Here, from Angell’s work is the nut of the problem:
“…because certain antidepressants increase levels of the neurotransmitter serotonin in the brain, it was postulated that depression is caused by too little serotonin. (These antidepressants, like Prozac or Celexa, are called selective serotonin reuptake inhibitors (SSRIs) because they prevent the reabsorption of serotonin by the neurons that release it, so that more remains in the synapses to activate other neurons.) Thus, instead of developing a drug to treat an abnormality, an abnormality was postulated to fit a drug.
That was a great leap in logic, as all three authors point out. It was entirely possible that drugs that affected neurotransmitter levels could relieve symptoms even if neurotransmitters had nothing to do with the illness in the first place (and even possible that they relieved symptoms through some other mode of action entirely). As Carlat puts it, “By this same logic one could argue that the cause of all pain conditions is a deficiency of opiates, since narcotic pain medications activate opiate receptors in the brain.” Or similarly, one could argue that fevers are caused by too little aspirin.
That’s interesting and amusing, but here’s the real problem for me: once a person is put on a psychiatric medication, which, in one manner or another, throws a wrench into the usual mechanics of a neuronal pathway, his or her brain begins to function…abnormally.
So here’s the deal: these drugs (SSRIs) increase the level of serotonin in the brain, but there is absolutely no scientific evidence that my depression or anyone else’s resulted from a deficiency of serotonin.
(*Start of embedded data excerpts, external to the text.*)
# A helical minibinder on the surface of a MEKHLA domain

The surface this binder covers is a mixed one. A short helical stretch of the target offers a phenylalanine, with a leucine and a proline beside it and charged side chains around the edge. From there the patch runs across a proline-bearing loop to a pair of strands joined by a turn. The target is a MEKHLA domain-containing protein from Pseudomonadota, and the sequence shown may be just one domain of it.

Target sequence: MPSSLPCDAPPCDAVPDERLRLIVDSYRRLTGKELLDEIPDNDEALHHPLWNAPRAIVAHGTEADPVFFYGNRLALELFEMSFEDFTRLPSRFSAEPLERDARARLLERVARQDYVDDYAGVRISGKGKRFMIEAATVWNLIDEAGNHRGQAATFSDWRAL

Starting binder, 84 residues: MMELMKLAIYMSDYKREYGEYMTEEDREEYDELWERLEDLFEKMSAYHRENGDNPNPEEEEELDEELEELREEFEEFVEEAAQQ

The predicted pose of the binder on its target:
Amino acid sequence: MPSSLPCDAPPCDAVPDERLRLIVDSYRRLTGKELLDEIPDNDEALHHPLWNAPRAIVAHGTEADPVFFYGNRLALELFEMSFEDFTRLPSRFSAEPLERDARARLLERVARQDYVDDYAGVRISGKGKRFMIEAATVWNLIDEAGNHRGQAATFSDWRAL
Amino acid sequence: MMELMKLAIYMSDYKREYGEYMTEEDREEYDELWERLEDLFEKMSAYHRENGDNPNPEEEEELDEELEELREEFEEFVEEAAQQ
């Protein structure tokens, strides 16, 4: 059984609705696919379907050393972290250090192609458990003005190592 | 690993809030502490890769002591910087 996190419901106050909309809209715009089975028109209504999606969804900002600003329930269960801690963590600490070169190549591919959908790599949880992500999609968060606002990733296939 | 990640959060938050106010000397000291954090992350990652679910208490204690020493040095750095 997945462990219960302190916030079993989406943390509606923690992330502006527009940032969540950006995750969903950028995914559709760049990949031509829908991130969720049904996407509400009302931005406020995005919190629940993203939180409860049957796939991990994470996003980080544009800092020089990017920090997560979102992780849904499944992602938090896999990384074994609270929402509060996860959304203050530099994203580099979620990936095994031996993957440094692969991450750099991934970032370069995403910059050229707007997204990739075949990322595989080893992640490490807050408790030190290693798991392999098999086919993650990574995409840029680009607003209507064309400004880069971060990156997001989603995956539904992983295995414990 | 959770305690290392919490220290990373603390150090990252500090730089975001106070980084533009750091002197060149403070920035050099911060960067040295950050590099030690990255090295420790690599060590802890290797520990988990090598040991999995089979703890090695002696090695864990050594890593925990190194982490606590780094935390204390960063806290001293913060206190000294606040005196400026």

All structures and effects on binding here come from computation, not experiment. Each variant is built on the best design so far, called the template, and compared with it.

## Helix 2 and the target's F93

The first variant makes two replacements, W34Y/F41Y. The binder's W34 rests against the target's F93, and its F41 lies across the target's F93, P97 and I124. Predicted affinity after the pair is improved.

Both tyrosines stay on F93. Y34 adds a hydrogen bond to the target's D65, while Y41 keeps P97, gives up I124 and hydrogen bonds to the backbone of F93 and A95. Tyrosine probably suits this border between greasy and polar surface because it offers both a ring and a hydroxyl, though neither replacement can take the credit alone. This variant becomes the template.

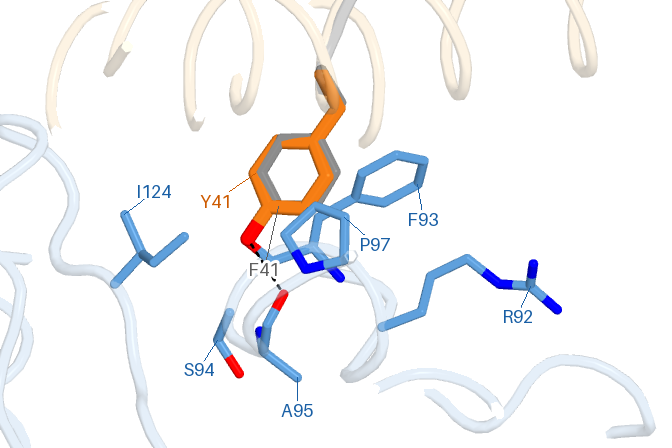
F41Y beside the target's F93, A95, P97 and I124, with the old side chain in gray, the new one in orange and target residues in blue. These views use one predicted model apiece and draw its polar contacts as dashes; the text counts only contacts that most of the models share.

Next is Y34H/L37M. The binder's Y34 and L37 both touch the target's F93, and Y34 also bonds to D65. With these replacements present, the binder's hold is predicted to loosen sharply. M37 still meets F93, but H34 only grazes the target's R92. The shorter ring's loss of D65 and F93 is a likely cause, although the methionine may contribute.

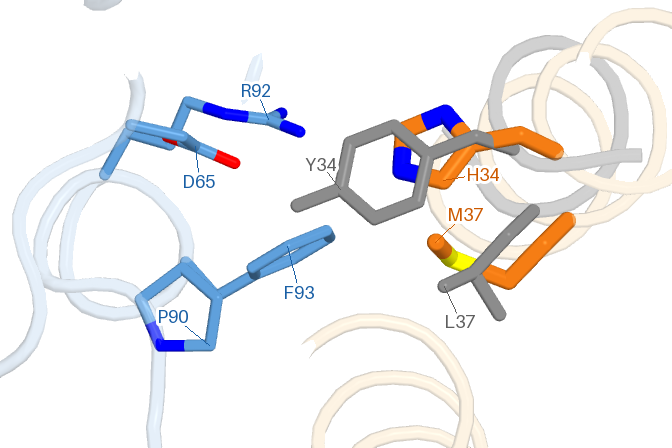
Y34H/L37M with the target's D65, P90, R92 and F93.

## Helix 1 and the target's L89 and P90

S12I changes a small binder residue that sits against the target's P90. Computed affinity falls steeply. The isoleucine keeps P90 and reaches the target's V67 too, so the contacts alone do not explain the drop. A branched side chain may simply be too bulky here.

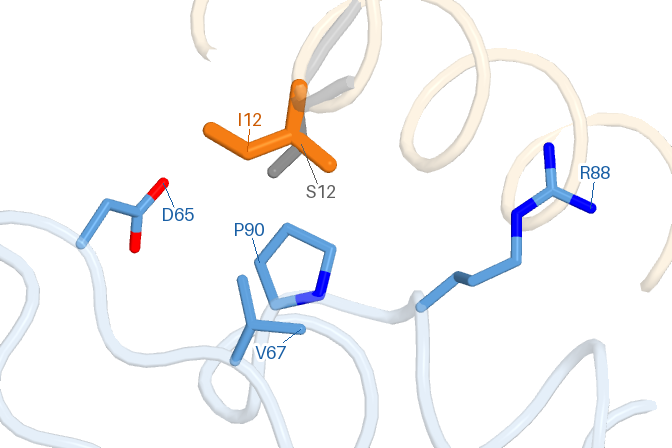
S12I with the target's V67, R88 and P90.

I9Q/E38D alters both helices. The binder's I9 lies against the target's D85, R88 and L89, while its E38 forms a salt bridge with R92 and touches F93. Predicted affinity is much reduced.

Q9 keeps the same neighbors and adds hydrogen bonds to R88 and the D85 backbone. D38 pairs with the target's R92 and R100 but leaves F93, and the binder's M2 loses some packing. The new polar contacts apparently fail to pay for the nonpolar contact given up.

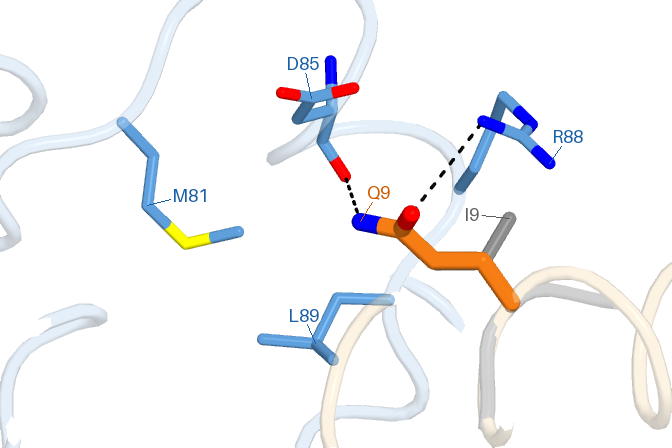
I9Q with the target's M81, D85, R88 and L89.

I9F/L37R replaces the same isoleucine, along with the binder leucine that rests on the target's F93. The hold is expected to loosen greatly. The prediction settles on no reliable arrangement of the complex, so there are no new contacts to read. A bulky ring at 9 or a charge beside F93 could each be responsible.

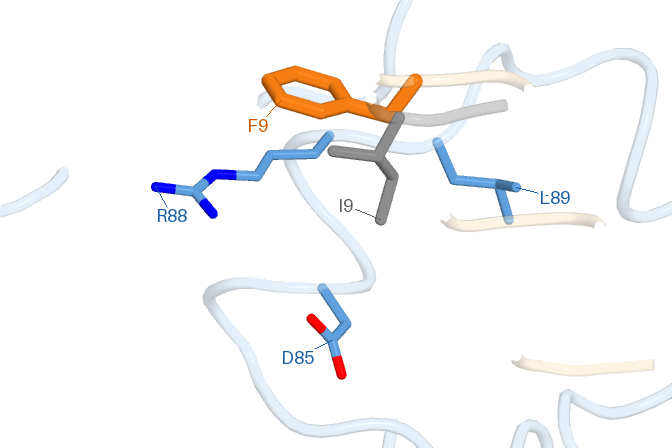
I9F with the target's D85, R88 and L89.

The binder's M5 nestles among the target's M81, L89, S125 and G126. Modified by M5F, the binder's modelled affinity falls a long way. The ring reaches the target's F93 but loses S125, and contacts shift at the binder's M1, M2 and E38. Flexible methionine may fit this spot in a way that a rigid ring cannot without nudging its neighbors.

In my case, the result was an enormous dulling of emotions, loss of mental acuity and creativity, and an increase in passivity that kept me from trying to overcome the effects of depression. I believe it worsened over time but can’t say for sure; it may be that changed circumstances finally forced me to recognize what was happening all along.
For me, the only way past this was to quit taking the meds. I feel very strongly that this has resulted in reversing these debilitating conditions and that has, in turn, freed me to write the insight and clarity I was seeking. We’ll see.